[Opening RECORDS FOR THIS EXERCISE section]
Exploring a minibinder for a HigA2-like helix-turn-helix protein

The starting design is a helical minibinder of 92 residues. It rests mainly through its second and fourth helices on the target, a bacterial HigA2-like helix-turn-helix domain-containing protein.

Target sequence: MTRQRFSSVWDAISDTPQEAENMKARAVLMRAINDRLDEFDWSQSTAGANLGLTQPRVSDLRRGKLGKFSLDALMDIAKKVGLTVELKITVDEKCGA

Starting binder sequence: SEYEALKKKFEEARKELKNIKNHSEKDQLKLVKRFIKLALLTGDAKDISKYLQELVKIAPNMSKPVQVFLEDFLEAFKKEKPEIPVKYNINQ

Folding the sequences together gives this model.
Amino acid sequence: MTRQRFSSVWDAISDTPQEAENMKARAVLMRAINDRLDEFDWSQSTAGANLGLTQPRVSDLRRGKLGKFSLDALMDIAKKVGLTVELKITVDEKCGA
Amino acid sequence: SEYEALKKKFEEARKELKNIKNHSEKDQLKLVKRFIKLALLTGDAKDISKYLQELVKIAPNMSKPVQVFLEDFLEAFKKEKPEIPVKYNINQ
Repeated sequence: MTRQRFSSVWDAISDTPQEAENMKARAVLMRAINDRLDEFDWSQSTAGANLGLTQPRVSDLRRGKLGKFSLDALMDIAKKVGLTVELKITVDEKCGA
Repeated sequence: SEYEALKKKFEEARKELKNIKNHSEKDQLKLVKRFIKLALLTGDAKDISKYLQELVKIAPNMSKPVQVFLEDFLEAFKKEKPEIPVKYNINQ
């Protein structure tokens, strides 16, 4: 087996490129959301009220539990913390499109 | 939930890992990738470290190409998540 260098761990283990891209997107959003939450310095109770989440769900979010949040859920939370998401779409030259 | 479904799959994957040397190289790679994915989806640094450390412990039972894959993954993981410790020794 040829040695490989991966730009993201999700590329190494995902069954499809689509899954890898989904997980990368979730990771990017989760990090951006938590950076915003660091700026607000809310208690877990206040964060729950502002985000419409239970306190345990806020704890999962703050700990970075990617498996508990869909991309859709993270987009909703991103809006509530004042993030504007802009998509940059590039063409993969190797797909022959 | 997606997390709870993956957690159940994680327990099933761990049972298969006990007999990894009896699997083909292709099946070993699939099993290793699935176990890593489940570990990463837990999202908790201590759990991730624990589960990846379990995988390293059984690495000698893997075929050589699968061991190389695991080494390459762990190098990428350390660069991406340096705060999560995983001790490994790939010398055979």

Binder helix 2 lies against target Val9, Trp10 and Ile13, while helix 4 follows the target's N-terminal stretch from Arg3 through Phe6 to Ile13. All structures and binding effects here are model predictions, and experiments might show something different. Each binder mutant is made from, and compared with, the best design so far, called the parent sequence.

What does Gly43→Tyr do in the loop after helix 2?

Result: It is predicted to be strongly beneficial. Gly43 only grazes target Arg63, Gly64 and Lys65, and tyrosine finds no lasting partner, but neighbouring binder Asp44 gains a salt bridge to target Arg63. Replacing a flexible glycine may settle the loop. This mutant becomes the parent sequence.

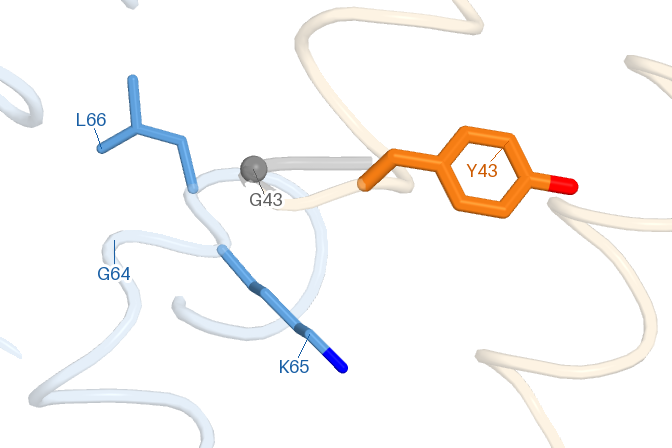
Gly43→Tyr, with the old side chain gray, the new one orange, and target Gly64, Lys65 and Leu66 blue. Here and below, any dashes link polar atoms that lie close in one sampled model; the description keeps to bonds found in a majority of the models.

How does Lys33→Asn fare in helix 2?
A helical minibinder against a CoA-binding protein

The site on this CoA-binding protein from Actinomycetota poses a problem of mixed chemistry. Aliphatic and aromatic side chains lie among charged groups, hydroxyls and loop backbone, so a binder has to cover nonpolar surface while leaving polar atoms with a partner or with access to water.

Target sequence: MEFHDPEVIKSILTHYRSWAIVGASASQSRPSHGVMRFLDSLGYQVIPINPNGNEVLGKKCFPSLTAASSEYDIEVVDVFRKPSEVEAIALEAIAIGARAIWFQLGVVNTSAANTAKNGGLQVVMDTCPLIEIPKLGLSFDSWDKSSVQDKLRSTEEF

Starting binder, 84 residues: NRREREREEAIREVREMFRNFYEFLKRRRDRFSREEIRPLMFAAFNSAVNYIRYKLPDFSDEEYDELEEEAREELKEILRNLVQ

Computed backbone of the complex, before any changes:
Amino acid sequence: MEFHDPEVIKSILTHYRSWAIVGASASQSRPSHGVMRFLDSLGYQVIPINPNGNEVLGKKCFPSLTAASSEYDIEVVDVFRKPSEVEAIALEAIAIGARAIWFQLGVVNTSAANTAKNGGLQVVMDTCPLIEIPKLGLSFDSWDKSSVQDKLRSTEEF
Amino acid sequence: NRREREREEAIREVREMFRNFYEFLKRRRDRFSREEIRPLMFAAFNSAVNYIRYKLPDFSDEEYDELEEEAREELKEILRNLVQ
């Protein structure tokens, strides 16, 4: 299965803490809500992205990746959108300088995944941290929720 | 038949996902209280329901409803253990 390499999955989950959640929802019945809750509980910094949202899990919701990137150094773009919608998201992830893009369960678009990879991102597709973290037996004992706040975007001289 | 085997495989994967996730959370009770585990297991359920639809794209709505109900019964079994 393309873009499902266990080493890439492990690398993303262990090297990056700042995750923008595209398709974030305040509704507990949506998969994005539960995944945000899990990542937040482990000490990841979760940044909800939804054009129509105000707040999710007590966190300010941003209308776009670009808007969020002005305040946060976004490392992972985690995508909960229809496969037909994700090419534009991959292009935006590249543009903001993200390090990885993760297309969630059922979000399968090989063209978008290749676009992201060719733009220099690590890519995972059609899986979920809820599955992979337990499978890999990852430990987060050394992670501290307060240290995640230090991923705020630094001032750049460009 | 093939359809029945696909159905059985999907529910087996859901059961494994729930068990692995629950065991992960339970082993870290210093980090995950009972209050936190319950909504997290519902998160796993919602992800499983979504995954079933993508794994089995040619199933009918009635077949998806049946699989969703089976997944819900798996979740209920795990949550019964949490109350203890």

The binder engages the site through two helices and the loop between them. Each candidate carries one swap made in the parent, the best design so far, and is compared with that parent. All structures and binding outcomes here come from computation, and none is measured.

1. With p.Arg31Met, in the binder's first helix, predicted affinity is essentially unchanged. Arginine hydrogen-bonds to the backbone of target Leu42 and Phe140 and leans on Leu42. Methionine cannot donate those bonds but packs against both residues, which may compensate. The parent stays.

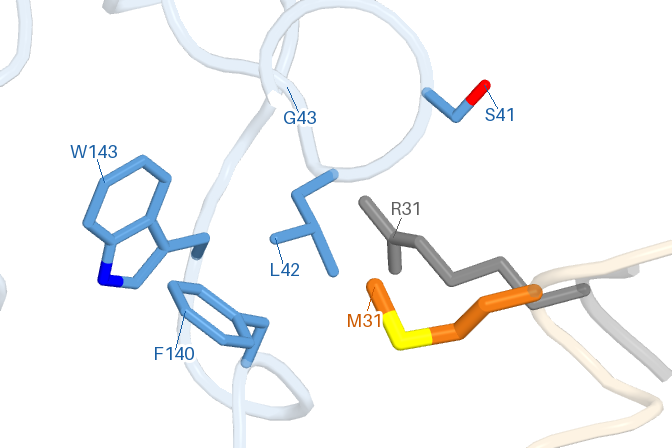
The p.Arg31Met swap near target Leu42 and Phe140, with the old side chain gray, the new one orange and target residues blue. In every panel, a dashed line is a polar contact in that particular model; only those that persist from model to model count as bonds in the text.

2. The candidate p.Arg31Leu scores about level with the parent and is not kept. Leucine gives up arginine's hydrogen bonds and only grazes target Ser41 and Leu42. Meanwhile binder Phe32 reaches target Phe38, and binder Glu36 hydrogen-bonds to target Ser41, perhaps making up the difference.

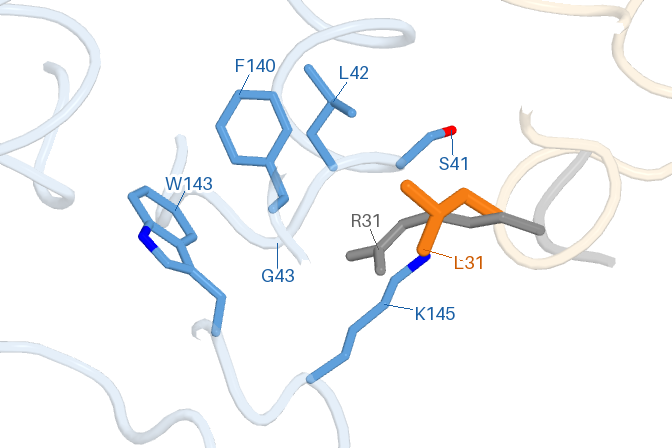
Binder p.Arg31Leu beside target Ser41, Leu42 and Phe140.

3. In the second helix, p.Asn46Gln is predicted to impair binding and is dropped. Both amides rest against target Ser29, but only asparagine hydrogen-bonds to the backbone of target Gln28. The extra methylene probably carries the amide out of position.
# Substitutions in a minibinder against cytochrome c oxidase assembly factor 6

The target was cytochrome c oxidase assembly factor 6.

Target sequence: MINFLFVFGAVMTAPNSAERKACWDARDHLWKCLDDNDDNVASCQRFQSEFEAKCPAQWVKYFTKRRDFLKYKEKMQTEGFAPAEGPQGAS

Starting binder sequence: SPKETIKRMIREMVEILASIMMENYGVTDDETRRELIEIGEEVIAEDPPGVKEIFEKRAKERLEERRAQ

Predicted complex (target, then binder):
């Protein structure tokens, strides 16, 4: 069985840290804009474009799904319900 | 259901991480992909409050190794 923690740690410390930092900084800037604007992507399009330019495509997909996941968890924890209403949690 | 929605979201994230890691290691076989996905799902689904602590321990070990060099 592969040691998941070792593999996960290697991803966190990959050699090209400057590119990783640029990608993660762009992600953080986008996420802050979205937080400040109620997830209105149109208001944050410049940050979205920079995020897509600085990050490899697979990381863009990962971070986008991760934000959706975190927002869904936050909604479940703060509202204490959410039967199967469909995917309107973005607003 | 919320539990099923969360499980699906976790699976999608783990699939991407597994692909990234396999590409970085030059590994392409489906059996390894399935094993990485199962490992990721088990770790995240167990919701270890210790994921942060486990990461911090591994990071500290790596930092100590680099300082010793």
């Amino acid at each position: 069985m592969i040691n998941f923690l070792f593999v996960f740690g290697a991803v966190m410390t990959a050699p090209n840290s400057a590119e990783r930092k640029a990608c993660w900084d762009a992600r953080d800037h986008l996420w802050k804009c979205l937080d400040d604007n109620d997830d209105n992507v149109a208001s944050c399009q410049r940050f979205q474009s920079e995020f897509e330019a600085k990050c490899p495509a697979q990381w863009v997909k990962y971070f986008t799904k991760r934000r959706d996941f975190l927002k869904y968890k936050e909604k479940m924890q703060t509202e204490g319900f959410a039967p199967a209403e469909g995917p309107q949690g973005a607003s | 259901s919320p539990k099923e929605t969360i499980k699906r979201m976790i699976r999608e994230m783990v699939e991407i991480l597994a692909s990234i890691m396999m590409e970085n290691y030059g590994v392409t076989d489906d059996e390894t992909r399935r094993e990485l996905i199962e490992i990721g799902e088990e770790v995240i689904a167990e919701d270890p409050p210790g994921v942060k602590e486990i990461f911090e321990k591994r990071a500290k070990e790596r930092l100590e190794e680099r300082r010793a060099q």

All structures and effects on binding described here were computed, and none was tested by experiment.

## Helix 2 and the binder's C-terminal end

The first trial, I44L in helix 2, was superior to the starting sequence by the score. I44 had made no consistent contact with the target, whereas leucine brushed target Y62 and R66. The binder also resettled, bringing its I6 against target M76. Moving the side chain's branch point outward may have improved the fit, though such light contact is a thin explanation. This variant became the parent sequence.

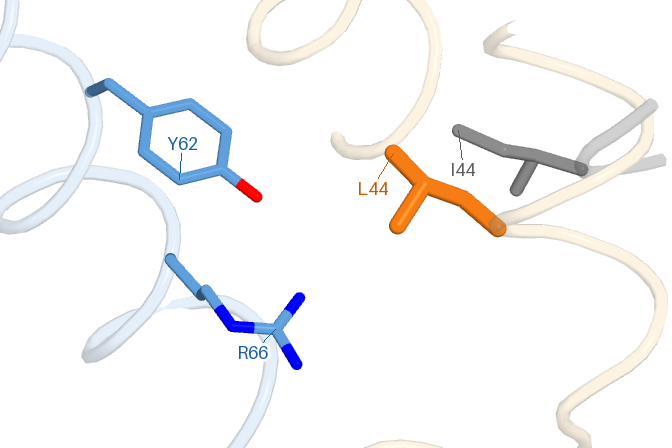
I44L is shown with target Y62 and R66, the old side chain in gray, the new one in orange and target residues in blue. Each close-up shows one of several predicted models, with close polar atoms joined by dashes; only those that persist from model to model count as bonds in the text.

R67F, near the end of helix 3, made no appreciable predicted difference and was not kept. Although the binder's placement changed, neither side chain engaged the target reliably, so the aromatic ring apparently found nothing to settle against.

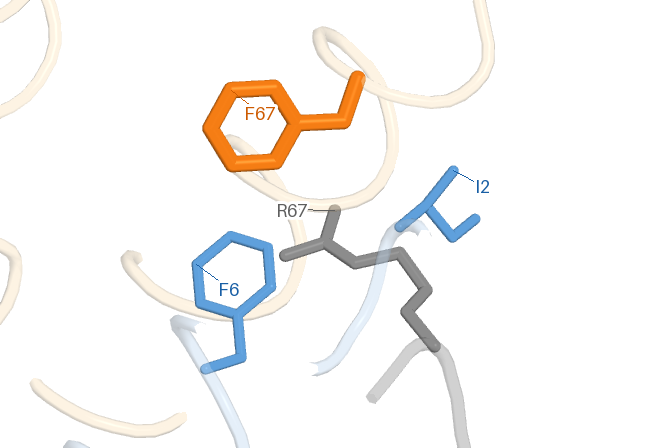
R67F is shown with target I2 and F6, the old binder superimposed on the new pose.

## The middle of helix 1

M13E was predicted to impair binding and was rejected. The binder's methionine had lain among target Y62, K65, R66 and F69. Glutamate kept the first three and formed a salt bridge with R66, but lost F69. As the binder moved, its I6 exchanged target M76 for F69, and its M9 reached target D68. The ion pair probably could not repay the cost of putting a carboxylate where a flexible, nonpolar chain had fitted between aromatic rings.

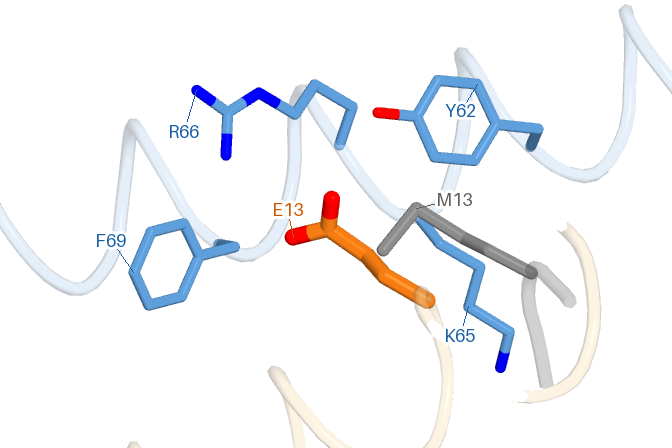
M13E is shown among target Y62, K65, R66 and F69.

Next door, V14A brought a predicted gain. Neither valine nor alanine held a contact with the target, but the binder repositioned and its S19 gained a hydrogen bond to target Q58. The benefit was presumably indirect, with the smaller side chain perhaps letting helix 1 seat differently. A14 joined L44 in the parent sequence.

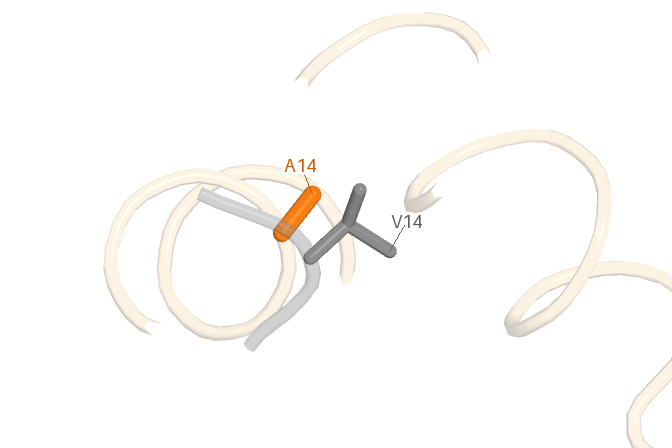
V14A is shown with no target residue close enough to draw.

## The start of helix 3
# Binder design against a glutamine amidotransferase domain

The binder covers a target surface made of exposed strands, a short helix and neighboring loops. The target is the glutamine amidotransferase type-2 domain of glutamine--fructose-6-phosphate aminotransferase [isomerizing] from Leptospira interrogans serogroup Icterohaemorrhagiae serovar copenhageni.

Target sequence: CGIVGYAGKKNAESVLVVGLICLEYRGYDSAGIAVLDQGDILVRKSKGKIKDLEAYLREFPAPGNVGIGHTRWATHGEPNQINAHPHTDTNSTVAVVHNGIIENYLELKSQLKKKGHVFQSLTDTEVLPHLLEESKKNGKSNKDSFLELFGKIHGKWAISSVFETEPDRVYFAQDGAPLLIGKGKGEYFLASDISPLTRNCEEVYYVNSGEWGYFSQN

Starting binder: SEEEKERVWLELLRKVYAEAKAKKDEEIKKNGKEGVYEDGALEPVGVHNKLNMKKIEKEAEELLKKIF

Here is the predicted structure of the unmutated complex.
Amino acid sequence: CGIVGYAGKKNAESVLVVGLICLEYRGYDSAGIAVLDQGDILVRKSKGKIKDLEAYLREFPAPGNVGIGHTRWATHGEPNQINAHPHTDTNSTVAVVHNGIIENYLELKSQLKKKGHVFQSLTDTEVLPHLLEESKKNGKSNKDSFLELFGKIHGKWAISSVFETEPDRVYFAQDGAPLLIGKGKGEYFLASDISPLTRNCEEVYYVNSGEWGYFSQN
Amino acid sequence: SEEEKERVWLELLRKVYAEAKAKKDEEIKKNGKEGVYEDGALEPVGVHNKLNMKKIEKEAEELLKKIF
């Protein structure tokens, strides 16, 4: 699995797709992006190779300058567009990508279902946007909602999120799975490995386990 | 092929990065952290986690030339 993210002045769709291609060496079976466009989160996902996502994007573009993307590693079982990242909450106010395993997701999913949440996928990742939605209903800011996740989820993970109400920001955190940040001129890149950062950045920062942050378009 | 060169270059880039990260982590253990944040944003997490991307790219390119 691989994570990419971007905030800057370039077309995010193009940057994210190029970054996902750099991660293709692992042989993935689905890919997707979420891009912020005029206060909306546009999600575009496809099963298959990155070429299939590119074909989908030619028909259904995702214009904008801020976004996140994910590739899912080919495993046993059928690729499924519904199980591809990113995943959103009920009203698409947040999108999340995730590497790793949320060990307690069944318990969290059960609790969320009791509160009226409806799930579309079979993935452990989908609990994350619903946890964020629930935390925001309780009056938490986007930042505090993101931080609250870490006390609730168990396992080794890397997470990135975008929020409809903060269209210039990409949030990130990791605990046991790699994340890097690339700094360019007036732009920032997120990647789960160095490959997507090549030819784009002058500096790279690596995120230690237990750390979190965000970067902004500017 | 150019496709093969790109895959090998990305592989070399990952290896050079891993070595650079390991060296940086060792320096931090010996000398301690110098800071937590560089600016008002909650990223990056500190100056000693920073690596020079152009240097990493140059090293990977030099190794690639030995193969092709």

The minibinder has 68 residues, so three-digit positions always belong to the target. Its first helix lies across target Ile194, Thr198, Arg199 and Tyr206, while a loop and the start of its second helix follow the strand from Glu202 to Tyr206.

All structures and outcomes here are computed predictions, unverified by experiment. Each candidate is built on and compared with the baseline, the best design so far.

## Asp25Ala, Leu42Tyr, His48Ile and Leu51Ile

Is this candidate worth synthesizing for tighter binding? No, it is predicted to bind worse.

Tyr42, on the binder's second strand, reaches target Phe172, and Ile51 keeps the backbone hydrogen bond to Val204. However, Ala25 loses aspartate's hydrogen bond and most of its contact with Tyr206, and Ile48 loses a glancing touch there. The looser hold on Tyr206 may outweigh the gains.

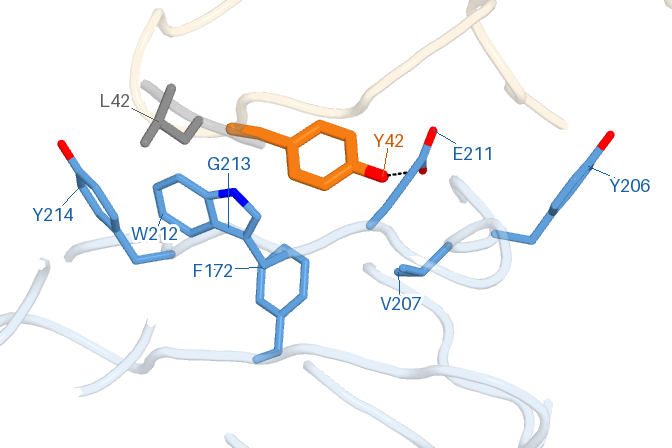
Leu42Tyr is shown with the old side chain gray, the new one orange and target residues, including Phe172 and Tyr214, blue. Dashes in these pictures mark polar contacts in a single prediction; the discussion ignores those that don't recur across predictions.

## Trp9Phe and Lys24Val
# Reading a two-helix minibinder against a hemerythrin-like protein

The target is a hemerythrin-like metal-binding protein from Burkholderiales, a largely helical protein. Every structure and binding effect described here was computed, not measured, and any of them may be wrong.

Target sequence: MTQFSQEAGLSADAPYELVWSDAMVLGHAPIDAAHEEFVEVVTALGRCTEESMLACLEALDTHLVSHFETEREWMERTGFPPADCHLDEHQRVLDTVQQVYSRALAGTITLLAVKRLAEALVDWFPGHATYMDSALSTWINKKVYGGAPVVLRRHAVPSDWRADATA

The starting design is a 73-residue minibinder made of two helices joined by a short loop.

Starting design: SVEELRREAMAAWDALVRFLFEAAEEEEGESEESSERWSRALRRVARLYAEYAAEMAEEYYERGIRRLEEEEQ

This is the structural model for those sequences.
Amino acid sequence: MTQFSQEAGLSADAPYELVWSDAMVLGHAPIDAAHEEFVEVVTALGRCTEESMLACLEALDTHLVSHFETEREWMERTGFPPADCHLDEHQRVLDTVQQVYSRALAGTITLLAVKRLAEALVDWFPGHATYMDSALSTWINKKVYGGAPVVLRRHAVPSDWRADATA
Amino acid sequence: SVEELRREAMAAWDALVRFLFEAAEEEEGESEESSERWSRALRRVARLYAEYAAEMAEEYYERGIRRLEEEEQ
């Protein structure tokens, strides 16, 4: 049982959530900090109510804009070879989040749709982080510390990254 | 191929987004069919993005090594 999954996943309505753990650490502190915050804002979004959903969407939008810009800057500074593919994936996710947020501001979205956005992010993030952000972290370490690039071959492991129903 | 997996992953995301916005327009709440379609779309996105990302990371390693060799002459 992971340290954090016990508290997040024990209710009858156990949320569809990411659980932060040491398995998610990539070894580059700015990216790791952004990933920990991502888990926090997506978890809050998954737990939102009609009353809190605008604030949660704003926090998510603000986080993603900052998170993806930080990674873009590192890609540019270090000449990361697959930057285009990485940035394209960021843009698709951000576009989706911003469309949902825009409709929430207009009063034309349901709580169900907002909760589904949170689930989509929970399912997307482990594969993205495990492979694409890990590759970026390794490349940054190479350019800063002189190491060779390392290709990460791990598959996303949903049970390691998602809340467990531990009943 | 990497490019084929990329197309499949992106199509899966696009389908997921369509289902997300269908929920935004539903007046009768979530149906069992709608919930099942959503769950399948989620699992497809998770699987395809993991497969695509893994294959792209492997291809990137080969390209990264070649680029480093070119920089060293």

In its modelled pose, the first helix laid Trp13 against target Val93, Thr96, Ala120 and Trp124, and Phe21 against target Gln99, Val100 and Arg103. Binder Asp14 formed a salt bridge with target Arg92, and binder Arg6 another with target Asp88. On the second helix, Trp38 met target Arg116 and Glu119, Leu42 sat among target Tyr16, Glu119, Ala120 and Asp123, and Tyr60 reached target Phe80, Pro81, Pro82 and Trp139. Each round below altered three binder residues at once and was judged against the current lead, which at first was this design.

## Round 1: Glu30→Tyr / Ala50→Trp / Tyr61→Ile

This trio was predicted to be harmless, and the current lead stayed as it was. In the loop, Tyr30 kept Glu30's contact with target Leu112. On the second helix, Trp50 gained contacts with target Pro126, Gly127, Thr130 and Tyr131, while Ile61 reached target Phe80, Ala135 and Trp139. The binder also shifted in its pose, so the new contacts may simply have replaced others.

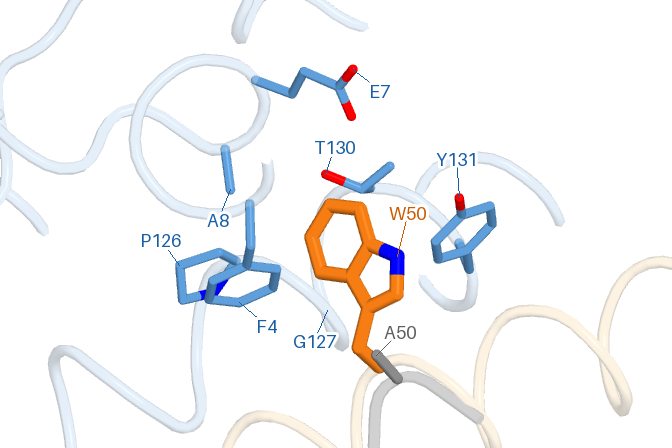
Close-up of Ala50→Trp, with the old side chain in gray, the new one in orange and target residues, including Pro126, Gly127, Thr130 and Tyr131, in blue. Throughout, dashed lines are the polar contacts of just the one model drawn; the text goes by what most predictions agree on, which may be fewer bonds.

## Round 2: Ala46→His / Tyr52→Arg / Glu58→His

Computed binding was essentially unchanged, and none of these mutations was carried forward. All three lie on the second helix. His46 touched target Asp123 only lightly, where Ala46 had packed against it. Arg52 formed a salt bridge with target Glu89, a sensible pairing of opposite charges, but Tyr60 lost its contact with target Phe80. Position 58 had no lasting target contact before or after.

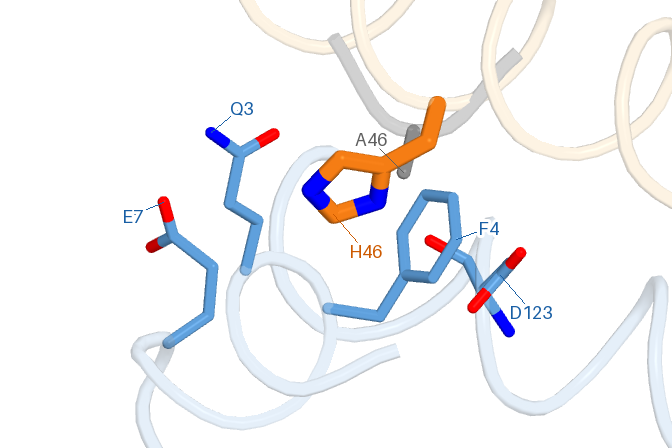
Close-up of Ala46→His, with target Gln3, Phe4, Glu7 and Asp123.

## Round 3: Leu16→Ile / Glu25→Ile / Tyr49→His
[Closing RECORDS FOR THIS EXERCISE section]
> EXERCISE BRIEF
Going through the data, tally the lines containing "gives" and report only the result.

> RESPONSE BOX
2